▸ **What the task asks**: Begin at the top of the following data. Copy each line exactly until you have copied the line containing "The predicted pose".

(Entries taken from a collection)

--

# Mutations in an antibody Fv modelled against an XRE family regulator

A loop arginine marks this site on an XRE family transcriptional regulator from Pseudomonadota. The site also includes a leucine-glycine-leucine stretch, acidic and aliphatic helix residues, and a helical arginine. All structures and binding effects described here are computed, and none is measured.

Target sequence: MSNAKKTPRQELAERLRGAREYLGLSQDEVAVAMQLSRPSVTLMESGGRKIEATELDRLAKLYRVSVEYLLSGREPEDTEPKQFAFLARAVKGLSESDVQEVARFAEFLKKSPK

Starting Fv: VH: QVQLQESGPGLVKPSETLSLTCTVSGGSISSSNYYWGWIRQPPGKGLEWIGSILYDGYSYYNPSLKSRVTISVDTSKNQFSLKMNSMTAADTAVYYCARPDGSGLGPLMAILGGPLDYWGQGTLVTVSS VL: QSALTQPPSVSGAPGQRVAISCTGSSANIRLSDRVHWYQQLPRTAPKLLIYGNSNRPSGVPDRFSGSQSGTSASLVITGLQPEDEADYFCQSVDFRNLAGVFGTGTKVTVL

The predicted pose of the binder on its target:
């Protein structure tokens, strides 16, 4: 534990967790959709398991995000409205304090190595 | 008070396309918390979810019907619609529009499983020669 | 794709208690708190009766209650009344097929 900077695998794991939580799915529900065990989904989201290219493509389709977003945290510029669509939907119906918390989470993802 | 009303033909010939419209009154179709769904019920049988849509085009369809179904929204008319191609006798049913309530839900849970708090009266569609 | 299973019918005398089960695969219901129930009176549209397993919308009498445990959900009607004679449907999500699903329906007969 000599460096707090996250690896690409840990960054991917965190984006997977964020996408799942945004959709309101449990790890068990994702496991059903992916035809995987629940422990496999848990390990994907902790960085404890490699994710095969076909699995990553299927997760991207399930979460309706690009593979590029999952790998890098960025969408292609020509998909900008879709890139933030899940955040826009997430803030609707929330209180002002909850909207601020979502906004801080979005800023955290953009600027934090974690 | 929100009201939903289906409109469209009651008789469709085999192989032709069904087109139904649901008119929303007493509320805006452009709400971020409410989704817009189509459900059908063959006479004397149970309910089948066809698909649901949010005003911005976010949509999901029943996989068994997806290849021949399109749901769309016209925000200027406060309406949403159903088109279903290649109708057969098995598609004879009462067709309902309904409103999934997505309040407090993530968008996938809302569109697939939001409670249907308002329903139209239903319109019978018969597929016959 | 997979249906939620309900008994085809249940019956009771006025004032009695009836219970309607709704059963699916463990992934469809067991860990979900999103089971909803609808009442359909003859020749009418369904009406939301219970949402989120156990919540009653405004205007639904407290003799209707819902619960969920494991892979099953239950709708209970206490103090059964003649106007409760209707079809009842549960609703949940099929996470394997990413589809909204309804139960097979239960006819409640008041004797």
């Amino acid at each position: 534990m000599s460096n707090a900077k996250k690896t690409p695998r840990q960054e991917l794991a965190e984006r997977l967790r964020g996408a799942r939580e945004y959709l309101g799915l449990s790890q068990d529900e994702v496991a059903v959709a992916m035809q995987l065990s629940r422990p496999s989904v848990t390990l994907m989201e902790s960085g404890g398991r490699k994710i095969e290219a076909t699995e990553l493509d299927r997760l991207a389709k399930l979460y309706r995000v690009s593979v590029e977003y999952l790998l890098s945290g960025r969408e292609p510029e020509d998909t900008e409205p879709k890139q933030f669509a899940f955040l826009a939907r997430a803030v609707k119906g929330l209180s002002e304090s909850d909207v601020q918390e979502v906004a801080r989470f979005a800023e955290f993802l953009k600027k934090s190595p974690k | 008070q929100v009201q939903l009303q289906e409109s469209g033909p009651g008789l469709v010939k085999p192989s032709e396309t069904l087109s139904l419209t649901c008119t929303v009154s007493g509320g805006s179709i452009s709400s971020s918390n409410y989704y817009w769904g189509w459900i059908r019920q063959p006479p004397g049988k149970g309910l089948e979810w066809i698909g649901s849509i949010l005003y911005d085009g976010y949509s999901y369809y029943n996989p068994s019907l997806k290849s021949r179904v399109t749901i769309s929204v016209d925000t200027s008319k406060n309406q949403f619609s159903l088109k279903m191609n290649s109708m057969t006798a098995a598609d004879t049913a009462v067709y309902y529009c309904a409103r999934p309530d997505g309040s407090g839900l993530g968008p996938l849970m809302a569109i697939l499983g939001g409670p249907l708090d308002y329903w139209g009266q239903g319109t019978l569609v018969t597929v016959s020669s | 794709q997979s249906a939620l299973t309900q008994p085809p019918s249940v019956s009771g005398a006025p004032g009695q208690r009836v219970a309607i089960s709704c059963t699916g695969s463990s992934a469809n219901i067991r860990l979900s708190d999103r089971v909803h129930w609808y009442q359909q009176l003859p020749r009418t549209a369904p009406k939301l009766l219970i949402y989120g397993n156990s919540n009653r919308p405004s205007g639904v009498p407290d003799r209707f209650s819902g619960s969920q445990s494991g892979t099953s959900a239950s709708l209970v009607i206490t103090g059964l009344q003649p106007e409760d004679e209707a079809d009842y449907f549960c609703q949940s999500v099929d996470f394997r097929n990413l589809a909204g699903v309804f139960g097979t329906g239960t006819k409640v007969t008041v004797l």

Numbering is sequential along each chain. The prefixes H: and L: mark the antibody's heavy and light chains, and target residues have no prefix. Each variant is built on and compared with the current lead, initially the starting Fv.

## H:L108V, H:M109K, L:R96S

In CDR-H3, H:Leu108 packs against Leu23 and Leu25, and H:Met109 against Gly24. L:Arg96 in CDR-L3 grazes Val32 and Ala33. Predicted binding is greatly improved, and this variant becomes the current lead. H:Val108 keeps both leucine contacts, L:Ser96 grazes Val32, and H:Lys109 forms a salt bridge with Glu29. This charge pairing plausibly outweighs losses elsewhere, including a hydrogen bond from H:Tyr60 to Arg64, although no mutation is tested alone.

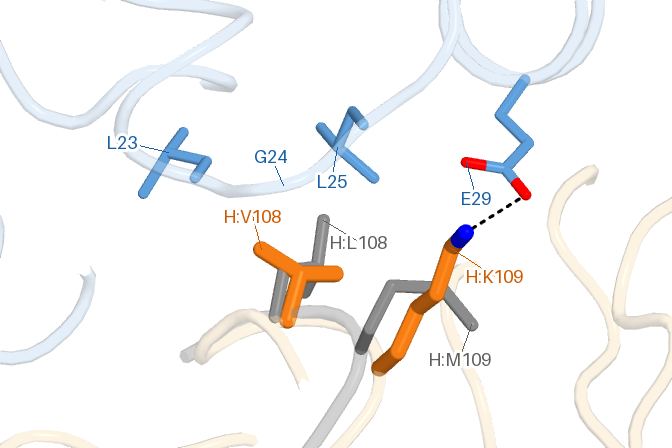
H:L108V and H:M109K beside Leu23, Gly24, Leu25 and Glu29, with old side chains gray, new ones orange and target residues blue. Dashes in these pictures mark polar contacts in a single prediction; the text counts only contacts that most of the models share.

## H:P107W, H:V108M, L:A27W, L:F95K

--

▸ **Solution to the problem**:
# Mutations in an antibody Fv modelled against an XRE family regulator

A loop arginine marks this site on an XRE family transcriptional regulator from Pseudomonadota. The site also includes a leucine-glycine-leucine stretch, acidic and aliphatic helix residues, and a helical arginine. All structures and binding effects described here are computed, and none is measured.

Target sequence: MSNAKKTPRQELAERLRGAREYLGLSQDEVAVAMQLSRPSVTLMESGGRKIEATELDRLAKLYRVSVEYLLSGREPEDTEPKQFAFLARAVKGLSESDVQEVARFAEFLKKSPK

Starting Fv: VH: QVQLQESGPGLVKPSETLSLTCTVSGGSISSSNYYWGWIRQPPGKGLEWIGSILYDGYSYYNPSLKSRVTISVDTSKNQFSLKMNSMTAADTAVYYCARPDGSGLGPLMAILGGPLDYWGQGTLVTVSS VL: QSALTQPPSVSGAPGQRVAISCTGSSANIRLSDRVHWYQQLPRTAPKLLIYGNSNRPSGVPDRFSGSQSGTSASLVITGLQPEDEADYFCQSVDFRNLAGVFGTGTKVTVL

The predicted pose of the binder on its target:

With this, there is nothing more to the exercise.